_Work task_
Lines holding the string "MTESTINPAMATRWIEIPVSDFDRGKQFYEQVFQTDIEVIELGDLRMGTFKDSSVAICHHPQFYFPAKEGMIVYFKAAEDMEAMQNRVVAAGGEILIPWRVISPEQGSMALFLDSEGNRVGVRS": copy each one from the listing below.

_Data for analysis_
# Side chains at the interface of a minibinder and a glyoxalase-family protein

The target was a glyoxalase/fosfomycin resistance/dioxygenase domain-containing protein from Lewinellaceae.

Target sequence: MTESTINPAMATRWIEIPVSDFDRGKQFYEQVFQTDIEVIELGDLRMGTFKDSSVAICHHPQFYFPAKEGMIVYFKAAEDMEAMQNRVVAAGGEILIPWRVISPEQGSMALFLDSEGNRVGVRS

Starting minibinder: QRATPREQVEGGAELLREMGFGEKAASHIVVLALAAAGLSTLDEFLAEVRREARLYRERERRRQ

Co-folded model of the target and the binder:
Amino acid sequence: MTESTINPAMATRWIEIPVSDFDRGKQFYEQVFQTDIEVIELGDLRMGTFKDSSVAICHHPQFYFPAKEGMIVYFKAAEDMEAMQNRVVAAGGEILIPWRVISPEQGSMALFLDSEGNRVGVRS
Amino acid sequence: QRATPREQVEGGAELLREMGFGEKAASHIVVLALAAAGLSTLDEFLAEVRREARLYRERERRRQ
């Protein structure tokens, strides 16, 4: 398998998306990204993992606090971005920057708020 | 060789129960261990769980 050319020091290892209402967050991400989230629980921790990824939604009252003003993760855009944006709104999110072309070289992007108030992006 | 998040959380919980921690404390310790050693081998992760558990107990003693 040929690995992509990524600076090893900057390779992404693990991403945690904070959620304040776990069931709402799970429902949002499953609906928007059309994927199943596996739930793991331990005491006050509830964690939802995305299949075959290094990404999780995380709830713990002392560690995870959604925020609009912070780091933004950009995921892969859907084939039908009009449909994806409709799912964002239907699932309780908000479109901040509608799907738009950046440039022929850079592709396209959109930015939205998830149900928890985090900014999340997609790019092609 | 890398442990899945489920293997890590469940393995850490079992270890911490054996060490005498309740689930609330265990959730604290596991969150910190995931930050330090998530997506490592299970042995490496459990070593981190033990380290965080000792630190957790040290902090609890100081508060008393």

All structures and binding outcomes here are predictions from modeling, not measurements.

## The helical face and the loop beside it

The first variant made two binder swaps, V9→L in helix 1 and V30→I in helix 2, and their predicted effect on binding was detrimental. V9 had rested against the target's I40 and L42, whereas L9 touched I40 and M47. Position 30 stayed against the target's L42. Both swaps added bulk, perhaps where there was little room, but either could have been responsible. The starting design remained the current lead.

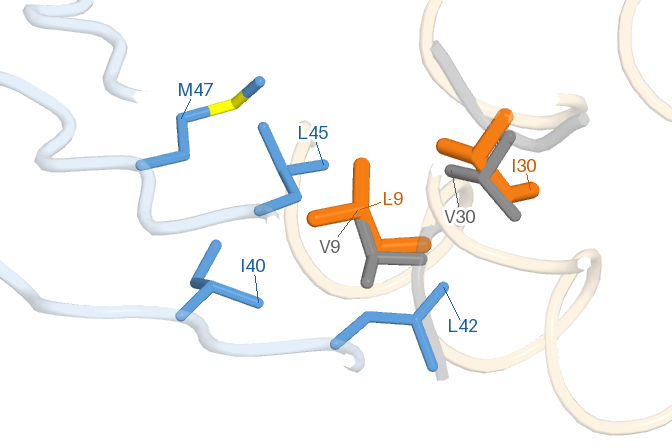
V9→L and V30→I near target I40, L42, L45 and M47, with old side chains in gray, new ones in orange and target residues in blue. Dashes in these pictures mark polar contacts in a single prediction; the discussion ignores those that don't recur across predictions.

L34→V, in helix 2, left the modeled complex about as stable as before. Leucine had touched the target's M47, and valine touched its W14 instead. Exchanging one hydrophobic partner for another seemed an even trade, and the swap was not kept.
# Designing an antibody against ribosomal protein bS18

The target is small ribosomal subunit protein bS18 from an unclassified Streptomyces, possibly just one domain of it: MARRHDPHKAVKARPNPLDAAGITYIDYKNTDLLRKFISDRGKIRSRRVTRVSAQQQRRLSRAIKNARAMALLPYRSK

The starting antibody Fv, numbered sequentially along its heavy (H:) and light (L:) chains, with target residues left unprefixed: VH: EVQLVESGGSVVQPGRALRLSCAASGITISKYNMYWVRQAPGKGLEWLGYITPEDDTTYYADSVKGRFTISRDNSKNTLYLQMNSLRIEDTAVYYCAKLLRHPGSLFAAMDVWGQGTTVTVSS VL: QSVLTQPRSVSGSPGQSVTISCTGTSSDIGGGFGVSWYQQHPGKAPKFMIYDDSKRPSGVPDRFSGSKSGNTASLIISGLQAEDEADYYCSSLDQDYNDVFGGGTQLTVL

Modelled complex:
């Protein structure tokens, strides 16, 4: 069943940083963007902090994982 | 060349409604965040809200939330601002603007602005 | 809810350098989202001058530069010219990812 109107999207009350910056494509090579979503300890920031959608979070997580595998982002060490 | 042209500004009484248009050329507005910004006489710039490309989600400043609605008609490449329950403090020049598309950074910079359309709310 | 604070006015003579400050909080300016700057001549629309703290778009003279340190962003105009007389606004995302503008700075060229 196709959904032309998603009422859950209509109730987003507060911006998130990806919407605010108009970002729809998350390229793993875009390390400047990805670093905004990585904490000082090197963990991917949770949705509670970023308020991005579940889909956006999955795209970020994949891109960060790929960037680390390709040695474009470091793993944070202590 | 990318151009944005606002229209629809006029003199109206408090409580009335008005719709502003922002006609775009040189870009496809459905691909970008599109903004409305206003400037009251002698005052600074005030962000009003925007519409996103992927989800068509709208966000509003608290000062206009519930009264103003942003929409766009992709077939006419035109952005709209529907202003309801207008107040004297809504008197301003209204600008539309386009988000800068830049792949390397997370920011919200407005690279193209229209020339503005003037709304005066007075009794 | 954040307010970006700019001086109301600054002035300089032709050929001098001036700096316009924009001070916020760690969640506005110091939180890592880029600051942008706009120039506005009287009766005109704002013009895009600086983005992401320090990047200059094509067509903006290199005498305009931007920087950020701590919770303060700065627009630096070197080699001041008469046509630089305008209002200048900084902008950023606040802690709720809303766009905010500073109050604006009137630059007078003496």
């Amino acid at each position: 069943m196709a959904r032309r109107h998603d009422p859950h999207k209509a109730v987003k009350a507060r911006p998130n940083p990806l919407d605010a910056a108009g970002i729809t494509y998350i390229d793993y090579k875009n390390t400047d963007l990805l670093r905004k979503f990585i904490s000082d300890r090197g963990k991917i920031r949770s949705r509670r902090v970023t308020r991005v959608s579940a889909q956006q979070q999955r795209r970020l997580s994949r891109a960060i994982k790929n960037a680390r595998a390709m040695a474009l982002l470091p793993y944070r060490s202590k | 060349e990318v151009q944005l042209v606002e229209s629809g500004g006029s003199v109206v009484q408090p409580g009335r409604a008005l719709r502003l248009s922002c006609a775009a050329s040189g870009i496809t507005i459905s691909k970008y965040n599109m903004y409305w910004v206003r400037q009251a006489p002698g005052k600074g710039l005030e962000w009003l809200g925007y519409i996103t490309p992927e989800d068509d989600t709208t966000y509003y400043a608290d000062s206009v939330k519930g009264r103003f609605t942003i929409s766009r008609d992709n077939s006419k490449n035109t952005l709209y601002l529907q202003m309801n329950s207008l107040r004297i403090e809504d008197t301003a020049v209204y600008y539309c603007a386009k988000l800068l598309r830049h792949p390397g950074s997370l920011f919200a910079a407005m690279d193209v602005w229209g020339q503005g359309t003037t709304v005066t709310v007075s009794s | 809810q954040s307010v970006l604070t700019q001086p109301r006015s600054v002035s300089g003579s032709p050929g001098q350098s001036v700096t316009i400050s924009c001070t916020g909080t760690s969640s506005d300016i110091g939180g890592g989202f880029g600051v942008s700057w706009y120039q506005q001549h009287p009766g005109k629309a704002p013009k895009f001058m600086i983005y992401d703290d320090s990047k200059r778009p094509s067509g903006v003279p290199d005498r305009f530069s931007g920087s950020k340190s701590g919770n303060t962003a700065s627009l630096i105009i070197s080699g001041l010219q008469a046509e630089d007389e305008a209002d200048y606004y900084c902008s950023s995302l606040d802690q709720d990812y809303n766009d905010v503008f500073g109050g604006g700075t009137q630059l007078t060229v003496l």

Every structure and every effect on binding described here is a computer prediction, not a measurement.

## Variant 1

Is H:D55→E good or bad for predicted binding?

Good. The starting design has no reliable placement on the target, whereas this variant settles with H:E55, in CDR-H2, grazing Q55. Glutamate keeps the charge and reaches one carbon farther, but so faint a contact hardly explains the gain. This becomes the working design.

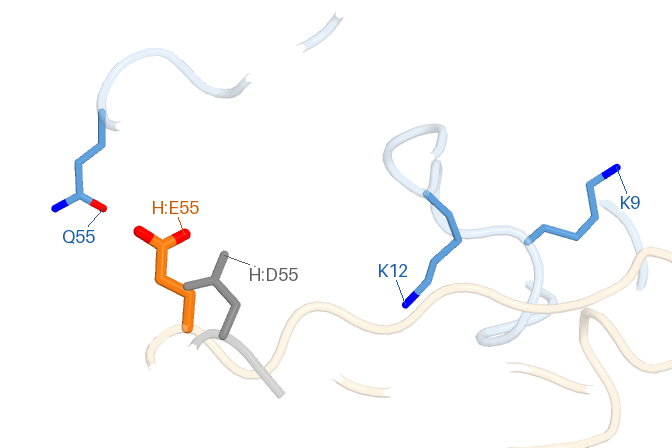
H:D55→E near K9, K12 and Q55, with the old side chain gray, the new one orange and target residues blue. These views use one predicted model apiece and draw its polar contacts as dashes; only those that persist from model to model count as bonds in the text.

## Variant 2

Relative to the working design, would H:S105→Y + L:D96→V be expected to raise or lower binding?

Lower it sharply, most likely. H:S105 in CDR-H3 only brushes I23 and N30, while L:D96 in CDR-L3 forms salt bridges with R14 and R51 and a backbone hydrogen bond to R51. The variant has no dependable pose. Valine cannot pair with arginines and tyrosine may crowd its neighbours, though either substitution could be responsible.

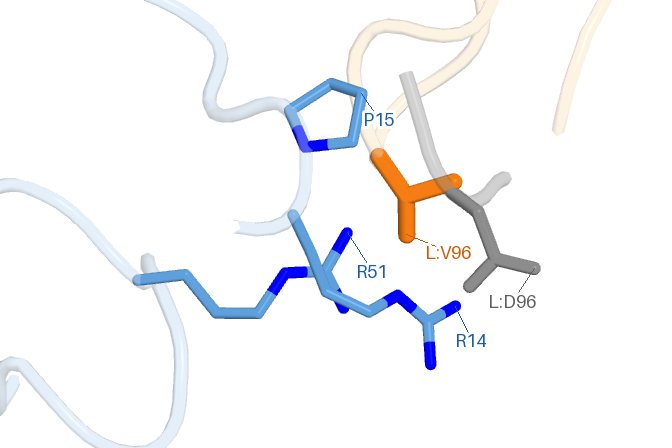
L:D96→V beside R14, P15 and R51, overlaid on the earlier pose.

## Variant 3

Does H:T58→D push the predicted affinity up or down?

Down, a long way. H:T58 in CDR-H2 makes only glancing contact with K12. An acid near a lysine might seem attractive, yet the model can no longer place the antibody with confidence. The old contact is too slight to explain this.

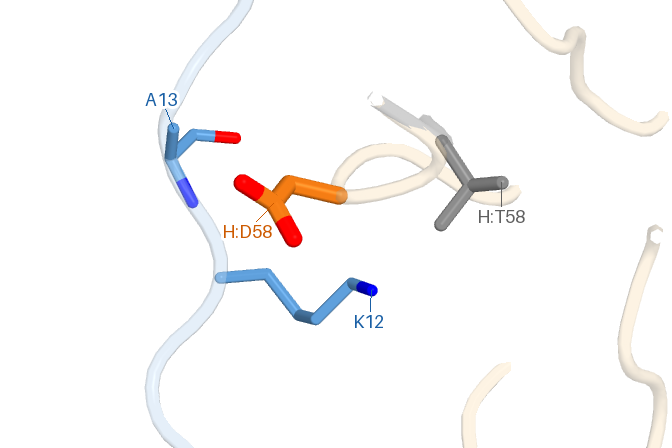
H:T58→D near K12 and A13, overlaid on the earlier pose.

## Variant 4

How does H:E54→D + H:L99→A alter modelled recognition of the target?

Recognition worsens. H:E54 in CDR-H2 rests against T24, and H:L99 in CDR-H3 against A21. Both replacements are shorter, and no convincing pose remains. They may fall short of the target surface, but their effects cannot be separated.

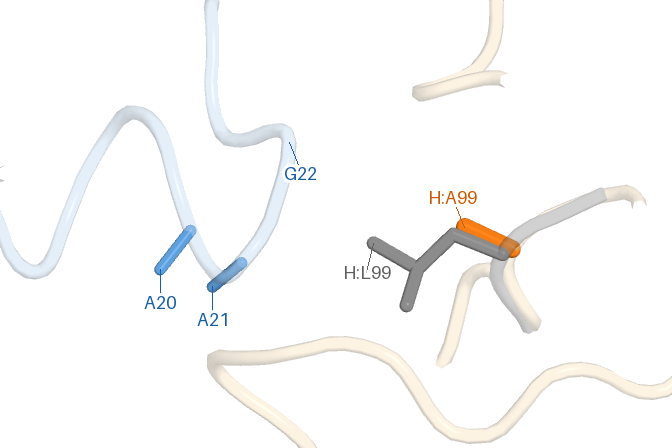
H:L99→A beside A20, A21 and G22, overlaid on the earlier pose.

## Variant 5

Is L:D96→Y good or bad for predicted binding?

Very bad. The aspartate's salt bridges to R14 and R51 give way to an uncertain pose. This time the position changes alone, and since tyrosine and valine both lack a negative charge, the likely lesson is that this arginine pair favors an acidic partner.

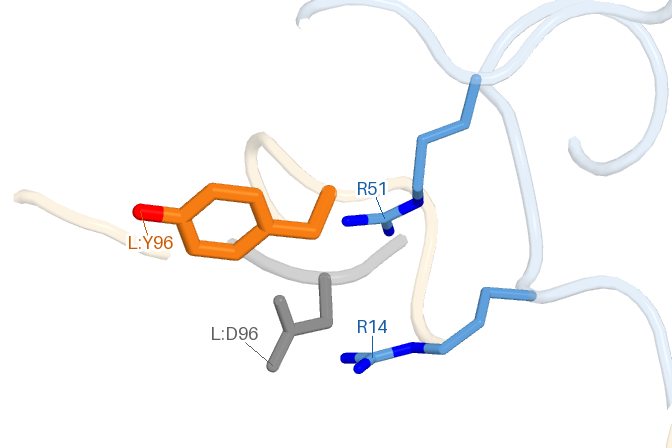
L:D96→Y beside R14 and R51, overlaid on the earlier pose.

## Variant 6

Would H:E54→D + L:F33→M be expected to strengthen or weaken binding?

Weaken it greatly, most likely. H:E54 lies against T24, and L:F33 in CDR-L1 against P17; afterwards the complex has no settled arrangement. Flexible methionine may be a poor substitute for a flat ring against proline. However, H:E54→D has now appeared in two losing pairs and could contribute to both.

_Result of the exercise_
Target sequence: MTESTINPAMATRWIEIPVSDFDRGKQFYEQVFQTDIEVIELGDLRMGTFKDSSVAICHHPQFYFPAKEGMIVYFKAAEDMEAMQNRVVAAGGEILIPWRVISPEQGSMALFLDSEGNRVGVRS
Amino acid sequence: MTESTINPAMATRWIEIPVSDFDRGKQFYEQVFQTDIEVIELGDLRMGTFKDSSVAICHHPQFYFPAKEGMIVYFKAAEDMEAMQNRVVAAGGEILIPWRVISPEQGSMALFLDSEGNRVGVRS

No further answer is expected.